Where a line holds the word "beside", copy it from the records.
*** EXERCISE DATA ***
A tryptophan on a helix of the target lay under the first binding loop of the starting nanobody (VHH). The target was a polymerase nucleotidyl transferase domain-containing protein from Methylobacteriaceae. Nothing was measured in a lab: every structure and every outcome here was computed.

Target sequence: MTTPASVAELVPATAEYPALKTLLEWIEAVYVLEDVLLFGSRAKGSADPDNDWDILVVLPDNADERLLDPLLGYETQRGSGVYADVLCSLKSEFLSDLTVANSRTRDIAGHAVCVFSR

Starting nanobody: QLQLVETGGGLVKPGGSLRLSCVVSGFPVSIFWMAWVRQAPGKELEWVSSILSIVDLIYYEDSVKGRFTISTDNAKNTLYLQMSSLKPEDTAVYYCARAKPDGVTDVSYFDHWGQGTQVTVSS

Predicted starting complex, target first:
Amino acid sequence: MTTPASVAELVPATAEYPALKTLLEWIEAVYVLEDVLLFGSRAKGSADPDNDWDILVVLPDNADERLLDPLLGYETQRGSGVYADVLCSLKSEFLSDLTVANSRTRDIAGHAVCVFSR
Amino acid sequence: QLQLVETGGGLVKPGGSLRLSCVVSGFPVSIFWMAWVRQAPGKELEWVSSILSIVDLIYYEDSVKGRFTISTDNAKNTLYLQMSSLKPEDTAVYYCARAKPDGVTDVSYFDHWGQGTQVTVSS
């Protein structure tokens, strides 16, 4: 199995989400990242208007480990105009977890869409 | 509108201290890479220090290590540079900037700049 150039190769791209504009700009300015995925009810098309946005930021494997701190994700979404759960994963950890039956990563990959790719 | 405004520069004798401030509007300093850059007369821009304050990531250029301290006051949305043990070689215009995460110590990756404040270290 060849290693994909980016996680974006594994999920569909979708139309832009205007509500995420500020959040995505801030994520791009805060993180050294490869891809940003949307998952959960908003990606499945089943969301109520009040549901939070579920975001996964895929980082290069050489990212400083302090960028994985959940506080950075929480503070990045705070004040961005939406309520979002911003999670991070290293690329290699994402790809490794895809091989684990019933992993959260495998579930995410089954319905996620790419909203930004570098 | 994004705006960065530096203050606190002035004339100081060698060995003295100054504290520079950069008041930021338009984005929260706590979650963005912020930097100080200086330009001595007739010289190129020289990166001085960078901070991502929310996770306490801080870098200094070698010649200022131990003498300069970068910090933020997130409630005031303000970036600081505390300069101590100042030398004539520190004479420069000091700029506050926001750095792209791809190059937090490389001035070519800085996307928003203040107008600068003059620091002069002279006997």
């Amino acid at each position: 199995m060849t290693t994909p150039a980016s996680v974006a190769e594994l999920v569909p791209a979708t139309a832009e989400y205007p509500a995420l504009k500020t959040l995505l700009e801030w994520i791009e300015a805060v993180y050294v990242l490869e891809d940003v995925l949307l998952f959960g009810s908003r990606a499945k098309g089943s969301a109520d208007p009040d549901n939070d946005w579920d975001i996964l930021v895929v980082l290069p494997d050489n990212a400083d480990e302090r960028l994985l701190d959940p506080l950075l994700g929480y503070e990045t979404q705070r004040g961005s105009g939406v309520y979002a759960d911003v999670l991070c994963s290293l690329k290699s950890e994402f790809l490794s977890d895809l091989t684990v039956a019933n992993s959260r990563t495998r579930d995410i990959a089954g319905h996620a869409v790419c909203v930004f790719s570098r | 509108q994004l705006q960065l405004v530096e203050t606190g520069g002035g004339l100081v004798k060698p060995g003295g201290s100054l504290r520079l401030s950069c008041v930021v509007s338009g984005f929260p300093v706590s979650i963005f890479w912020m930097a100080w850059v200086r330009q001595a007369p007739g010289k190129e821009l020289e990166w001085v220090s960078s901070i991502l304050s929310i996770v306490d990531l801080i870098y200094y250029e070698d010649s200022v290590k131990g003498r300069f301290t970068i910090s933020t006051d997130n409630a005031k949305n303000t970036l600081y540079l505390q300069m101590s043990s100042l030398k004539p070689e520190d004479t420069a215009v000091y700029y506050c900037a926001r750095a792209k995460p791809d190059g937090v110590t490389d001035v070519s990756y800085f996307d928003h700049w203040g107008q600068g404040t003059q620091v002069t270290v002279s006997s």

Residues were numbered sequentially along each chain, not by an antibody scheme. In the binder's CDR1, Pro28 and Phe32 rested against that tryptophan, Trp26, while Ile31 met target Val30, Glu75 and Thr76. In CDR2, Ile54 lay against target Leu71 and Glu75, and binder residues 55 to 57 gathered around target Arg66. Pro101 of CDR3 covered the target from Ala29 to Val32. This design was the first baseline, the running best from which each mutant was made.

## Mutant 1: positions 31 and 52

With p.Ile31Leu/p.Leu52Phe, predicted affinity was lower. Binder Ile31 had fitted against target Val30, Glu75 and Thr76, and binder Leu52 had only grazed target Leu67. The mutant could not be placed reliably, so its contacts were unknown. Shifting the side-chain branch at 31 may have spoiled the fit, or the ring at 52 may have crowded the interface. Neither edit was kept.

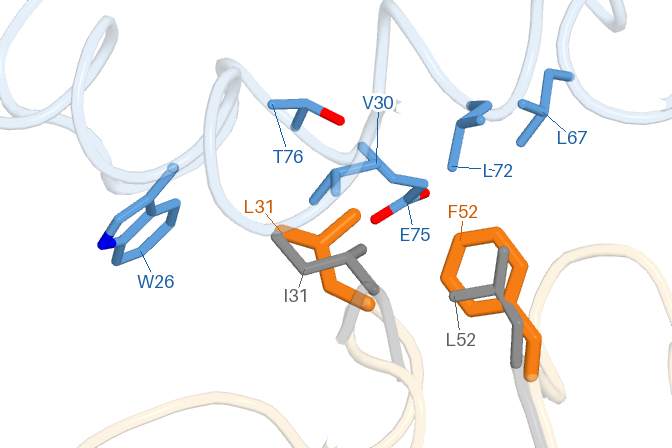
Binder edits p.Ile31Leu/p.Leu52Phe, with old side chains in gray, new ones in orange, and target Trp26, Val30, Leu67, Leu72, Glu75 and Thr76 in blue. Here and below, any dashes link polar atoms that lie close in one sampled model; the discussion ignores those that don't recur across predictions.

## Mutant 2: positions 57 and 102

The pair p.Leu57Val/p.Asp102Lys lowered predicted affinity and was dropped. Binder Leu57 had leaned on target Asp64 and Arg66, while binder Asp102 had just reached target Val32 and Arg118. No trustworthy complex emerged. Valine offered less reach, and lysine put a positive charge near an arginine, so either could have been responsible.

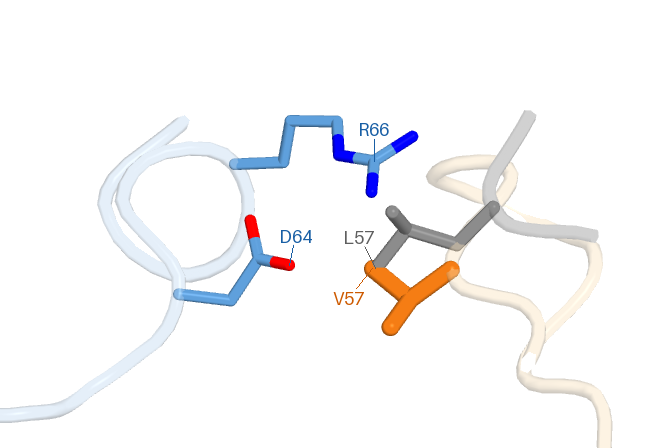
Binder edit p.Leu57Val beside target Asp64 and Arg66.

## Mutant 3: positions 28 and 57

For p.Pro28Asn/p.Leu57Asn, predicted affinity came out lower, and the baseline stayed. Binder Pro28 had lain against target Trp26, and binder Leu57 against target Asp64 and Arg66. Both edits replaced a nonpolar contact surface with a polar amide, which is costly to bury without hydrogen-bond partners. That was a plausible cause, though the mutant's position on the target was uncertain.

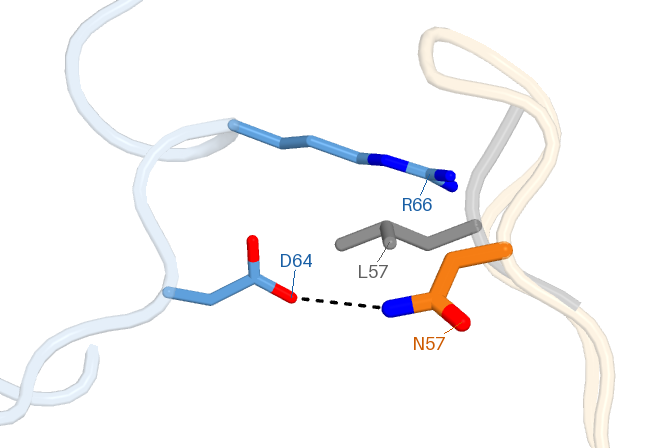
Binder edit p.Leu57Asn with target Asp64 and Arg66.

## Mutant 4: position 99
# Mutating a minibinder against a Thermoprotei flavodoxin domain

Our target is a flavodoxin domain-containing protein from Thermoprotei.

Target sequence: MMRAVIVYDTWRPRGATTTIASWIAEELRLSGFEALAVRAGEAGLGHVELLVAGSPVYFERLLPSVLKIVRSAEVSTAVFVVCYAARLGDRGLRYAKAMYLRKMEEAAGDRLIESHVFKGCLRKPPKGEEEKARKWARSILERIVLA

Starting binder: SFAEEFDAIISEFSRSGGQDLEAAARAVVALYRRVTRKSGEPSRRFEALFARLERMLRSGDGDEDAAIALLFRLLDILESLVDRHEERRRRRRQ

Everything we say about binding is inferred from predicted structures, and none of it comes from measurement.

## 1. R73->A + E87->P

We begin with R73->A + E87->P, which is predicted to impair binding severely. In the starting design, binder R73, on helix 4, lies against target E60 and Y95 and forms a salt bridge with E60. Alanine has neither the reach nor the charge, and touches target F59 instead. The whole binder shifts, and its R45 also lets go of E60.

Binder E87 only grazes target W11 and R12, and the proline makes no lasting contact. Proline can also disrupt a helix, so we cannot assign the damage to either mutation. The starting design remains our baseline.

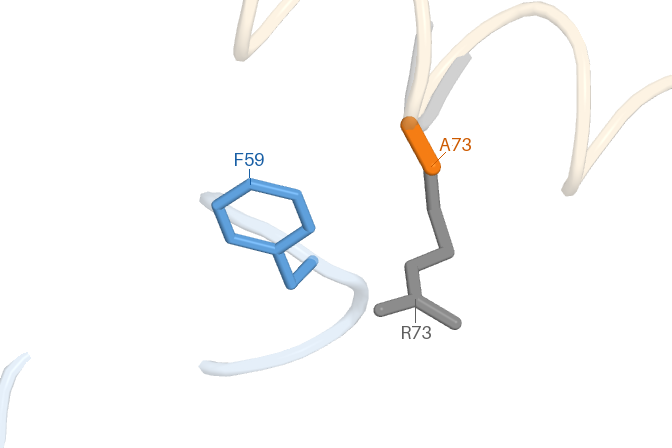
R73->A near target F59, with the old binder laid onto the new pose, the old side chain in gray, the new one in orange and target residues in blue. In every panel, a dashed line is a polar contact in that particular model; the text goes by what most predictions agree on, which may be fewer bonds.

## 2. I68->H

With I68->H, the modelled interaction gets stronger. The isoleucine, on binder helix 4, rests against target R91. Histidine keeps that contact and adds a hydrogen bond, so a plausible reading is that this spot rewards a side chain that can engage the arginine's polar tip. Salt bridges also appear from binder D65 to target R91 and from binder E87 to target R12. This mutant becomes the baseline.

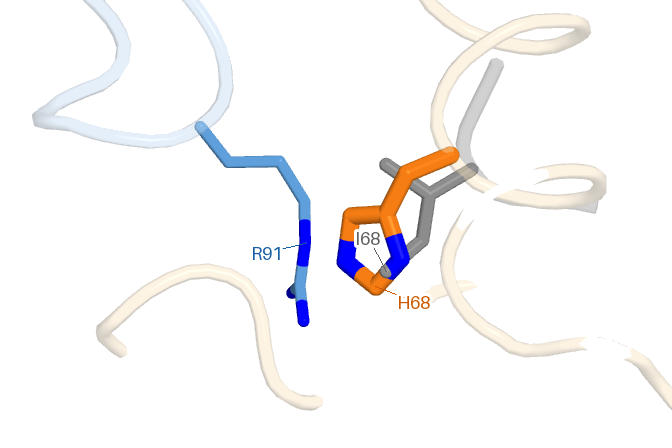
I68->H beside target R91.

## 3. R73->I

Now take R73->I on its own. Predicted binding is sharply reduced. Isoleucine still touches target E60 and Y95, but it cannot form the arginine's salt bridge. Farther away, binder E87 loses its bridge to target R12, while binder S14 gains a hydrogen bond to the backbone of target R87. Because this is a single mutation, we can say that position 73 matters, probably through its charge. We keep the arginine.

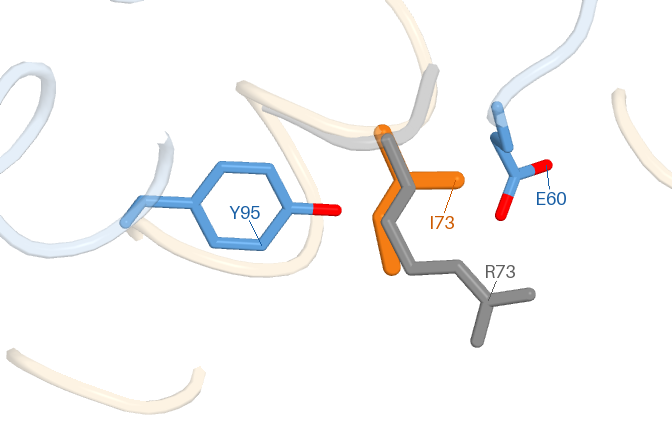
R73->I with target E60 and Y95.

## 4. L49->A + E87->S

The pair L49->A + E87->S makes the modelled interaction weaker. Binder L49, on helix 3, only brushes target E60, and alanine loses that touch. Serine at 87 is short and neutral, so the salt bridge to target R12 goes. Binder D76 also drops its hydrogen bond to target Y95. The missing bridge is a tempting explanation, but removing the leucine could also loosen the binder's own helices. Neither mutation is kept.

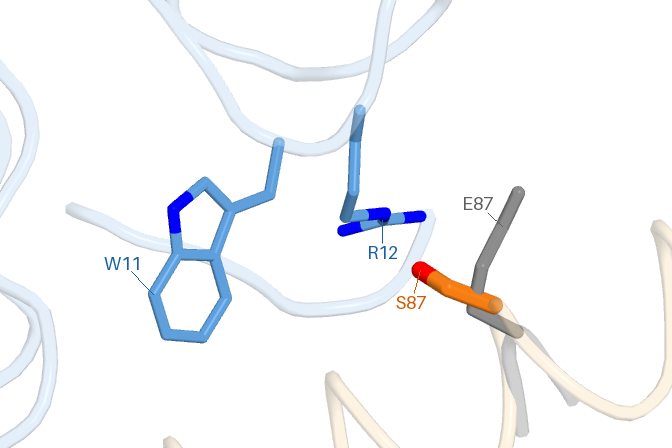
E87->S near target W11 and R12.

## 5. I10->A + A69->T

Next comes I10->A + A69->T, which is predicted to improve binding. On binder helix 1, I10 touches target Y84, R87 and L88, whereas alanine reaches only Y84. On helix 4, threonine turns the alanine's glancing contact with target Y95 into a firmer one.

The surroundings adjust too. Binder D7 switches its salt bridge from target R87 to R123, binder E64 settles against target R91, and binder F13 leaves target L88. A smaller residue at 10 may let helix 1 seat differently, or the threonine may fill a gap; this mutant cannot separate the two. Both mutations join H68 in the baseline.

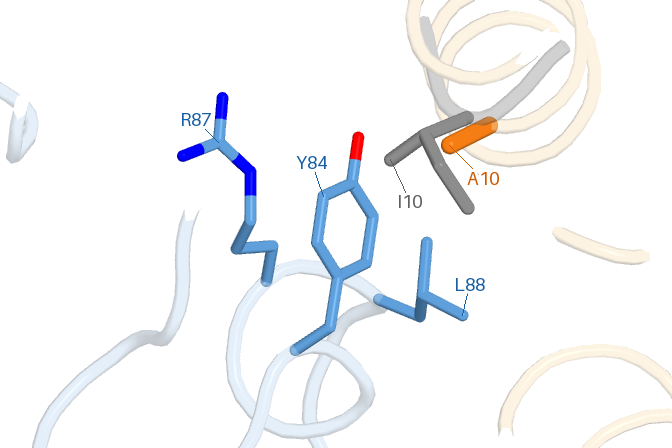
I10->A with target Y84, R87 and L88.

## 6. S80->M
***
* [YOUR SOLUTION]
Binder edit p.Leu57Val beside target Asp64 and Arg66.
I68->H beside target R91.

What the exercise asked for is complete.